Records contained in a dataset:

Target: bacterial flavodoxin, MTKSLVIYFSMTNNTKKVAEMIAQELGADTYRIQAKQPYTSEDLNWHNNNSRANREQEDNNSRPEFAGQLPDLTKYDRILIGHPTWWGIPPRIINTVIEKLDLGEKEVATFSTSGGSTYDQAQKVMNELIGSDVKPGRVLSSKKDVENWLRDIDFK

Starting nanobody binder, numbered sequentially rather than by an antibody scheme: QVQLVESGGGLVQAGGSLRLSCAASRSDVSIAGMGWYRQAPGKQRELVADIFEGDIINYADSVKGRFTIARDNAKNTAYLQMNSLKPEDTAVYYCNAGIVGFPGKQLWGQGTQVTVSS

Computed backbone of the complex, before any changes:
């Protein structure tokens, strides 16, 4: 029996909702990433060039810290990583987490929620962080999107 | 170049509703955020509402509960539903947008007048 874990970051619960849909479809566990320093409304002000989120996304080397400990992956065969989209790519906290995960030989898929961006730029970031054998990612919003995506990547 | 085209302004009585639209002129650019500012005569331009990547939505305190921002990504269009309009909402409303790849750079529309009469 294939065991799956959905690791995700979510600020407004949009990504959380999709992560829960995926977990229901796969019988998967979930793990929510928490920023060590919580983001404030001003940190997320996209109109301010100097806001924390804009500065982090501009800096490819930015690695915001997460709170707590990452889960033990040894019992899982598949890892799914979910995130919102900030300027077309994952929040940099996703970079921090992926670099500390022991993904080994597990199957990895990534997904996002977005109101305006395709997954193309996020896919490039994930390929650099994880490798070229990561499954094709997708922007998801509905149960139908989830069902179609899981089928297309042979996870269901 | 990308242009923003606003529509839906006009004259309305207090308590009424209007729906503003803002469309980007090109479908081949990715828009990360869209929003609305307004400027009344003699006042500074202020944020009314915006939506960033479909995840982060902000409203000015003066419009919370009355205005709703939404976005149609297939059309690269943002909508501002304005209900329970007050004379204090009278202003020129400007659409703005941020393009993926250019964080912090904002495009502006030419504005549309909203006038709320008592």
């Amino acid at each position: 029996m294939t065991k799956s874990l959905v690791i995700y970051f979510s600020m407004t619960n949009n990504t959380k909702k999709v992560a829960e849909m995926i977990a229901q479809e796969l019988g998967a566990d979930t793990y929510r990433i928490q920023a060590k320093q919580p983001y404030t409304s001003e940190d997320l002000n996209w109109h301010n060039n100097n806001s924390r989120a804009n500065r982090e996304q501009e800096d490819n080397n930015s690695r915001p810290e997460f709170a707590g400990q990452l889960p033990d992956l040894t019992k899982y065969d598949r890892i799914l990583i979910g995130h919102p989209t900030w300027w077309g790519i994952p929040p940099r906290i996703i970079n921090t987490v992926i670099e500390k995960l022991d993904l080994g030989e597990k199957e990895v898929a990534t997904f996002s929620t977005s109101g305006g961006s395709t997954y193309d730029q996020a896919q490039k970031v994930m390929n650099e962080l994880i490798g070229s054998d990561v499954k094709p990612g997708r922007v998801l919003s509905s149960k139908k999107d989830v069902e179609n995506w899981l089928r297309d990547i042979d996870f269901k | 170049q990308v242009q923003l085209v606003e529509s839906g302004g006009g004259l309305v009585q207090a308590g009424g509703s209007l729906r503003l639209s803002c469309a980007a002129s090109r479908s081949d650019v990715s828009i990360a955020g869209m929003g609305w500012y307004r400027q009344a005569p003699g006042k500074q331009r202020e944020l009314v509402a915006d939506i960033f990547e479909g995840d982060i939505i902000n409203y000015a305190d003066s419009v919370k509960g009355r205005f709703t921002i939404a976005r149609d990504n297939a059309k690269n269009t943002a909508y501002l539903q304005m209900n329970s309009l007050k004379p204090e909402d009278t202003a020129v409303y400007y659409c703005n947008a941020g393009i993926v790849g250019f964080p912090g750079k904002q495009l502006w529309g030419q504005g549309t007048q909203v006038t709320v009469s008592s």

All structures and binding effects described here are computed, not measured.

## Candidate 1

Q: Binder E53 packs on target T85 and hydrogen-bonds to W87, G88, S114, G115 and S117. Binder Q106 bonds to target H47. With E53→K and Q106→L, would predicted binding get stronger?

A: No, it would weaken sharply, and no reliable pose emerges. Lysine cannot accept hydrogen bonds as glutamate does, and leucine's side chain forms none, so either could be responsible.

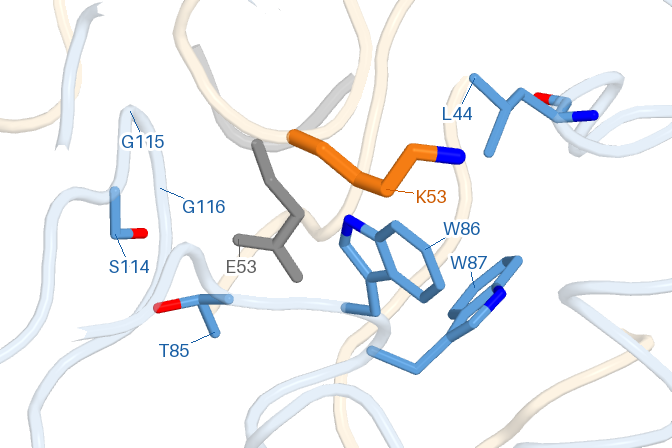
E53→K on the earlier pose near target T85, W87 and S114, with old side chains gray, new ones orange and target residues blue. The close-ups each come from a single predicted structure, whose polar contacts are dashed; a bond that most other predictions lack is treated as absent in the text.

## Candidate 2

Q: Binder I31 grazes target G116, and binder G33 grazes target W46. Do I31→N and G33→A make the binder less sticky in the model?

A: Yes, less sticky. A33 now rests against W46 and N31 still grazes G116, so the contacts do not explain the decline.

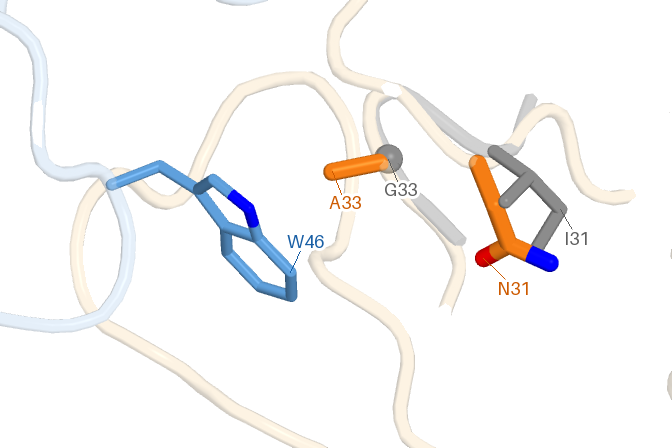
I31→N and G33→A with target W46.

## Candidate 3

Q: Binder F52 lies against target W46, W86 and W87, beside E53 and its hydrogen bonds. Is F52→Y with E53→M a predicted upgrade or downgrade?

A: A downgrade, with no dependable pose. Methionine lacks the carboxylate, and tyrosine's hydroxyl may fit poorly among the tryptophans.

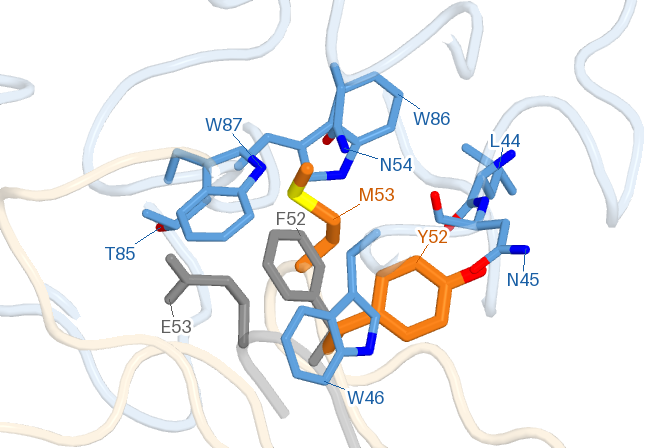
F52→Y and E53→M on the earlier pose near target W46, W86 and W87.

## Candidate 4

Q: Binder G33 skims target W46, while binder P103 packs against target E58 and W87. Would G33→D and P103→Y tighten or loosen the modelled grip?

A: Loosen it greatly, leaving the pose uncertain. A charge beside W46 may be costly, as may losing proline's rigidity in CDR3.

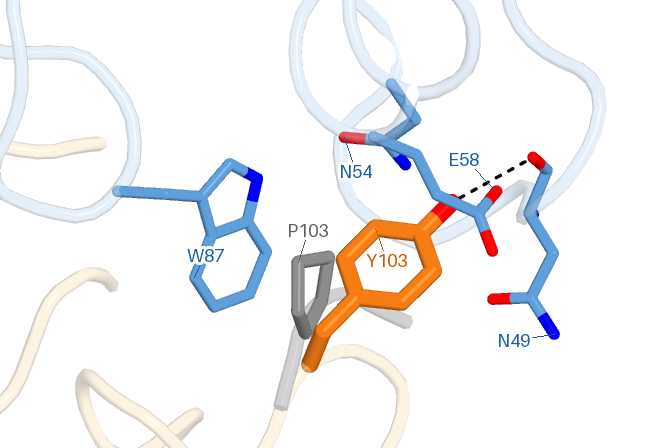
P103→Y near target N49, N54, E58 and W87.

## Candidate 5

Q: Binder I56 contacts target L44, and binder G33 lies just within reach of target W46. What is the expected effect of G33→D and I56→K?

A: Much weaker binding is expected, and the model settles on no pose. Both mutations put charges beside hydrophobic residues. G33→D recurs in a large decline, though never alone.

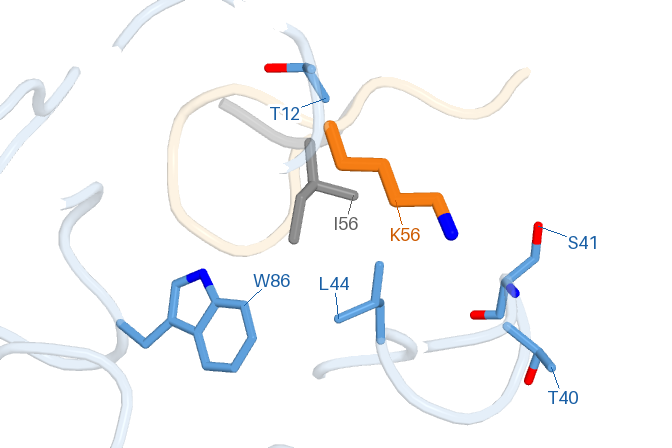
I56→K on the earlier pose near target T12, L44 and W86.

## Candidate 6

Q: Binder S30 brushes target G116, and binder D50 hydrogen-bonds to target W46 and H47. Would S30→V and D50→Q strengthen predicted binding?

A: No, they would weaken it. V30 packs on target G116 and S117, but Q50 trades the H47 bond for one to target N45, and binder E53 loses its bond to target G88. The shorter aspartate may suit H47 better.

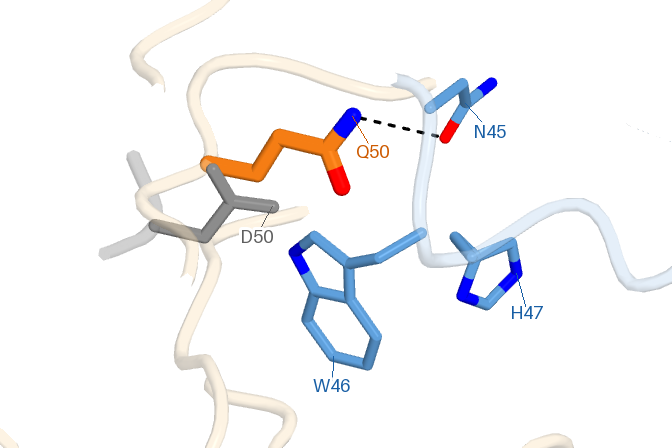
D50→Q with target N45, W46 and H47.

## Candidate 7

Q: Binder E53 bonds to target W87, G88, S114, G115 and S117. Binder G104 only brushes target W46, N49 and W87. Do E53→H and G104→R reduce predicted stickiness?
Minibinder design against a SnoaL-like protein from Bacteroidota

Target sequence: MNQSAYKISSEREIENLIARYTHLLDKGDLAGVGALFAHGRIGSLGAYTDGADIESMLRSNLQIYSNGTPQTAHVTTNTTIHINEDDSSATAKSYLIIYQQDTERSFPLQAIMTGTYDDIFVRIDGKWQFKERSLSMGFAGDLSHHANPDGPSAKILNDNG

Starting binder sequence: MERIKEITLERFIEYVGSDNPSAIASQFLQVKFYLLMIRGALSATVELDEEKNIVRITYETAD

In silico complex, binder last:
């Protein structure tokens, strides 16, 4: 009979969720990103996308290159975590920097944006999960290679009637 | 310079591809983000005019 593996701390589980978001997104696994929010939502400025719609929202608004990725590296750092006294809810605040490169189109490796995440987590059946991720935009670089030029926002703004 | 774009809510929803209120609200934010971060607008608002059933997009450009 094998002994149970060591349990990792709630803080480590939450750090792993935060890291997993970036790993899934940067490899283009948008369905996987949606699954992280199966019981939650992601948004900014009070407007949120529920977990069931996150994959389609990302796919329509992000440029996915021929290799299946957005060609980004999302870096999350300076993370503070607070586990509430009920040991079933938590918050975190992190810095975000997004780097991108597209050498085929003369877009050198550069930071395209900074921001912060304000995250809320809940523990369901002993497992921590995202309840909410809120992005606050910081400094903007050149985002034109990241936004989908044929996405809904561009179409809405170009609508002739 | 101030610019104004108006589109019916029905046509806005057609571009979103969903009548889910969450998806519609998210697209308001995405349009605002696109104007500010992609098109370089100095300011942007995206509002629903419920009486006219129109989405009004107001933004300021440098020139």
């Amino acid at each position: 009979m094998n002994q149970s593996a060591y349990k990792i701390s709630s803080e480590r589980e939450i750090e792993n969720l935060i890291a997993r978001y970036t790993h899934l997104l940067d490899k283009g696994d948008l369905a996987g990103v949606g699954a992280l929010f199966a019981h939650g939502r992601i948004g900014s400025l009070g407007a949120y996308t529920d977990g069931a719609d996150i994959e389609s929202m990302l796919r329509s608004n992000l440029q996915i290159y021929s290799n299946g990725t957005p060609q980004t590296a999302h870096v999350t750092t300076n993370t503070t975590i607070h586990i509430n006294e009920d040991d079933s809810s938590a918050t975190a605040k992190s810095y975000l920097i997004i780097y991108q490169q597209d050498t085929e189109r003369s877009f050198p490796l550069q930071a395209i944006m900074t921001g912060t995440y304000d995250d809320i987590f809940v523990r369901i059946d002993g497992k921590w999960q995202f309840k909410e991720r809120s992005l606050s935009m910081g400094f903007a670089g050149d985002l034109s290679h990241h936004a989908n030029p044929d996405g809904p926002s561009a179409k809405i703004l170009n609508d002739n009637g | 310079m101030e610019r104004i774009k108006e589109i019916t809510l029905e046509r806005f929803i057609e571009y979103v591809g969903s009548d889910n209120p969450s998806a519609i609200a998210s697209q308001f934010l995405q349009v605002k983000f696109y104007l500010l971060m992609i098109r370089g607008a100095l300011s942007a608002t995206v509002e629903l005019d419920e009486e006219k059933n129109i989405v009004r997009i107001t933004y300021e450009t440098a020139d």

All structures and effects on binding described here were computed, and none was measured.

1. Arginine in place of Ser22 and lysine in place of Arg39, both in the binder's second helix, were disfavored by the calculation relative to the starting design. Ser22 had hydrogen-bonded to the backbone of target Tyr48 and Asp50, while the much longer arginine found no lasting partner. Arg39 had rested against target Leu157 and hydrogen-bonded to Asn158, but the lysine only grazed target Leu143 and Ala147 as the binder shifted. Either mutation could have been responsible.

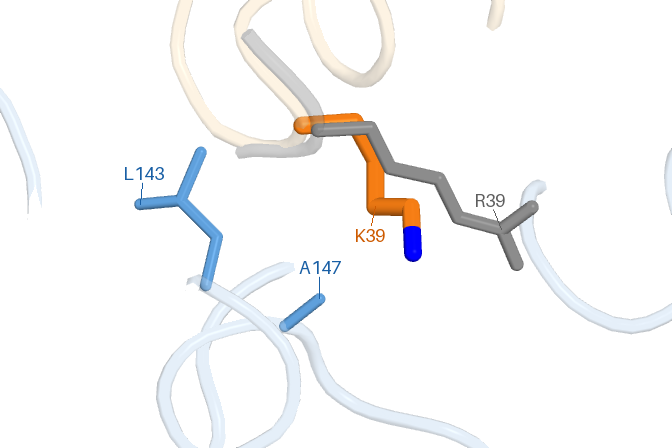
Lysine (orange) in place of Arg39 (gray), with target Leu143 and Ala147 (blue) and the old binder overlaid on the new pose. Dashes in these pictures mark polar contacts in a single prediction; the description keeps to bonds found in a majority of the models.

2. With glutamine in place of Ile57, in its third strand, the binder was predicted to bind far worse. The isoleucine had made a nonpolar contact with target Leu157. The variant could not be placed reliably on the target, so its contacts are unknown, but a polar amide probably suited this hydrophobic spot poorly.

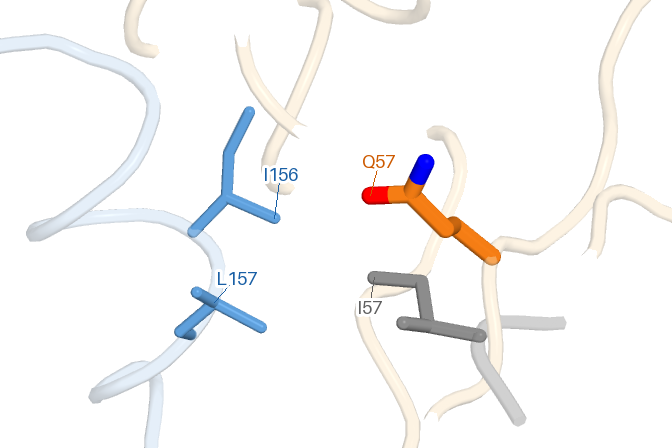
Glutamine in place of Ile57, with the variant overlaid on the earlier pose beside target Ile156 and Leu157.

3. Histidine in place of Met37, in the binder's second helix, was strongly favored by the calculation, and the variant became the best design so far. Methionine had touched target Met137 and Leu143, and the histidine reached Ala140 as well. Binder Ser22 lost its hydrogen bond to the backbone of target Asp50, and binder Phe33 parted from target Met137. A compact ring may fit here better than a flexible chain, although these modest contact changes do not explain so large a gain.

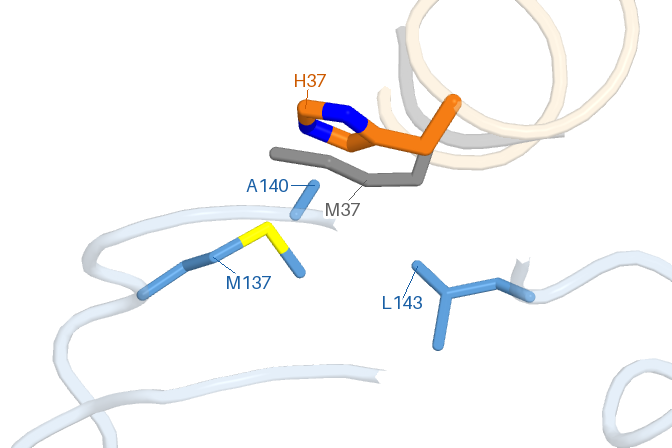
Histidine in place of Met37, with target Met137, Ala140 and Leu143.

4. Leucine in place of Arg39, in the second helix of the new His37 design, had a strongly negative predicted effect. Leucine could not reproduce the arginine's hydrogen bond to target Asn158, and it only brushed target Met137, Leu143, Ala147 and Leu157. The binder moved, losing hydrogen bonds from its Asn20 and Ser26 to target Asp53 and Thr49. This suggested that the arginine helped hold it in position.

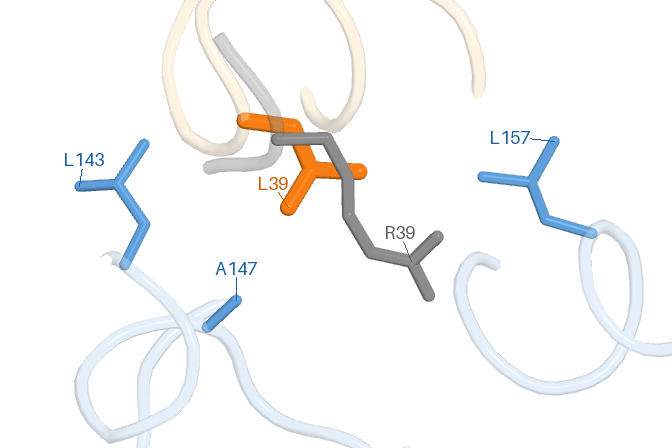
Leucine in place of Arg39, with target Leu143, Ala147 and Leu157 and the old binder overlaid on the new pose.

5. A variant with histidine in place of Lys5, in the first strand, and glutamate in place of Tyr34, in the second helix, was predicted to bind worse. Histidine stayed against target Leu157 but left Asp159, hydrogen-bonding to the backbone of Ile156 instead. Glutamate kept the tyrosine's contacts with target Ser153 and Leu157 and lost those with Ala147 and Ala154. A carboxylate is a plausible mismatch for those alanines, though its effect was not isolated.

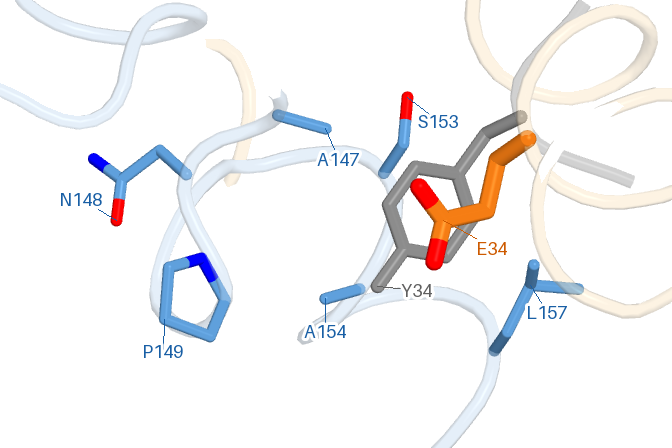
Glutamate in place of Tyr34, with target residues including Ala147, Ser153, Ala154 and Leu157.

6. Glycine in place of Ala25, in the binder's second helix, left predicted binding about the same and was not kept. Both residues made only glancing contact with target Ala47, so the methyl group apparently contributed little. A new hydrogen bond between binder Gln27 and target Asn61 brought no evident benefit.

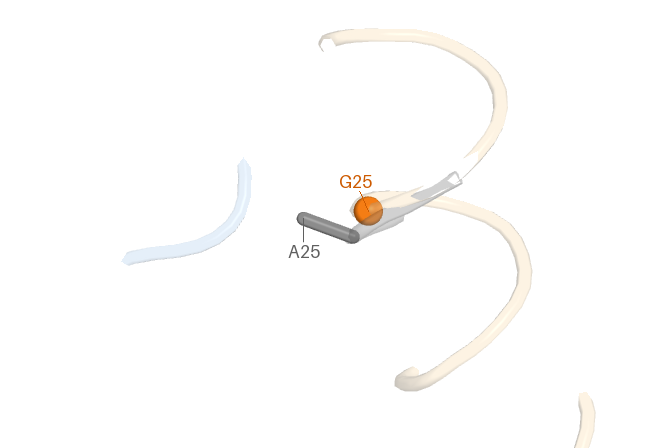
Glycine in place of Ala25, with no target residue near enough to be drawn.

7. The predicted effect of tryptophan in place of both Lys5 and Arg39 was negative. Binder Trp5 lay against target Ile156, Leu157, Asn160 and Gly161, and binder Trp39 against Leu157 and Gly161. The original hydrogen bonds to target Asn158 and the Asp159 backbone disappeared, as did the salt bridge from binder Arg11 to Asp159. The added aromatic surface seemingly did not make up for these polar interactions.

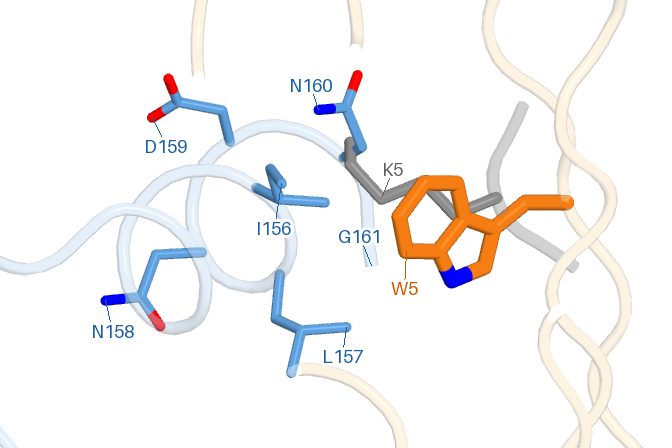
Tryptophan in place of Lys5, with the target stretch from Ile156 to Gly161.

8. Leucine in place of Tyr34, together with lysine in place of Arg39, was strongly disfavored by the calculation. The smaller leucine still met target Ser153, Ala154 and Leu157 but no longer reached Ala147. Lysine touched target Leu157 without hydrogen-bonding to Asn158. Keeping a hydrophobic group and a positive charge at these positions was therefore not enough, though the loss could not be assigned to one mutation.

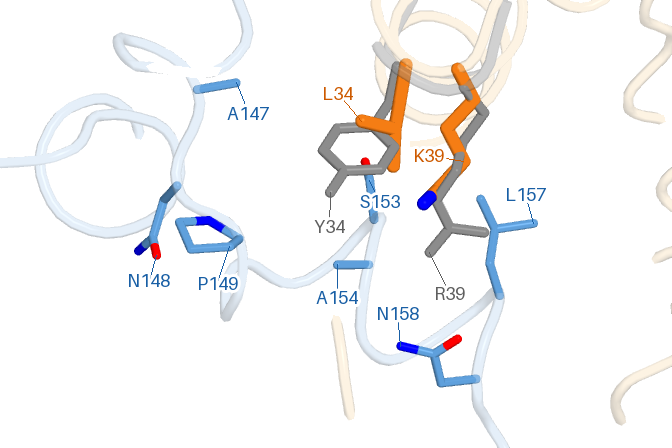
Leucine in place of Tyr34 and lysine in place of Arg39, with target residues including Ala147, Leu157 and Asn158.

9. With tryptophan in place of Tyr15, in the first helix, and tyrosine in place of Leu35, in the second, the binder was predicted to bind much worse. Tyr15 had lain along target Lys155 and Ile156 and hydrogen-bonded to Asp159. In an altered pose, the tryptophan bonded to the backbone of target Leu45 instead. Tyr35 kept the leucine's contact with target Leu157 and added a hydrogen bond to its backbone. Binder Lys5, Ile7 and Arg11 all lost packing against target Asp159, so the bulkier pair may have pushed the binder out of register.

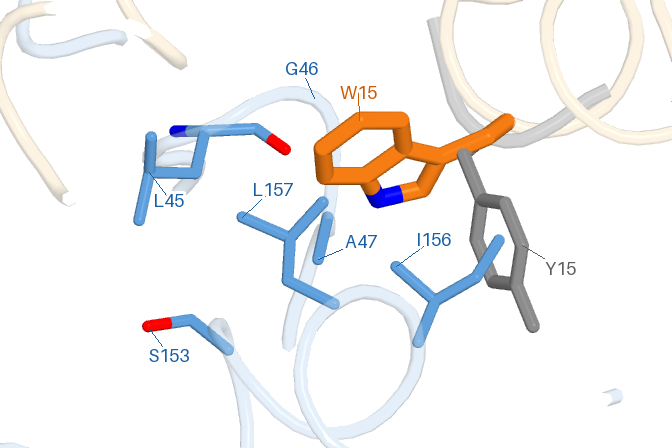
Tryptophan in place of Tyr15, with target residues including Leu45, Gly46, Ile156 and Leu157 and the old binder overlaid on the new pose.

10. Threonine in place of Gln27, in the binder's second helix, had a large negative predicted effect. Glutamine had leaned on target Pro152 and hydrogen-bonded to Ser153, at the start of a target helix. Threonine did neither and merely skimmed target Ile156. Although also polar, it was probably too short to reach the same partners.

▸ HOW TO COMPLETE THIS TASK
Reproduce the lines above beginning at the line that contains "A: A downgrade, with" and ending at the line that contains "A: Much weaker". No pictures.

▸ SOLVED EXERCISE
A: A downgrade, with no dependable pose. Methionine lacks the carboxylate, and tyrosine's hydroxyl may fit poorly among the tryptophans.

F52→Y and E53→M on the earlier pose near target W46, W86 and W87.

## Candidate 4

Q: Binder G33 skims target W46, while binder P103 packs against target E58 and W87. Would G33→D and P103→Y tighten or loosen the modelled grip?

A: Loosen it greatly, leaving the pose uncertain. A charge beside W46 may be costly, as may losing proline's rigidity in CDR3.

P103→Y near target N49, N54, E58 and W87.

## Candidate 5

Q: Binder I56 contacts target L44, and binder G33 lies just within reach of target W46. What is the expected effect of G33→D and I56→K?

A: Much weaker binding is expected, and the model settles on no pose. Both mutations put charges beside hydrophobic residues. G33→D recurs in a large decline, though never alone.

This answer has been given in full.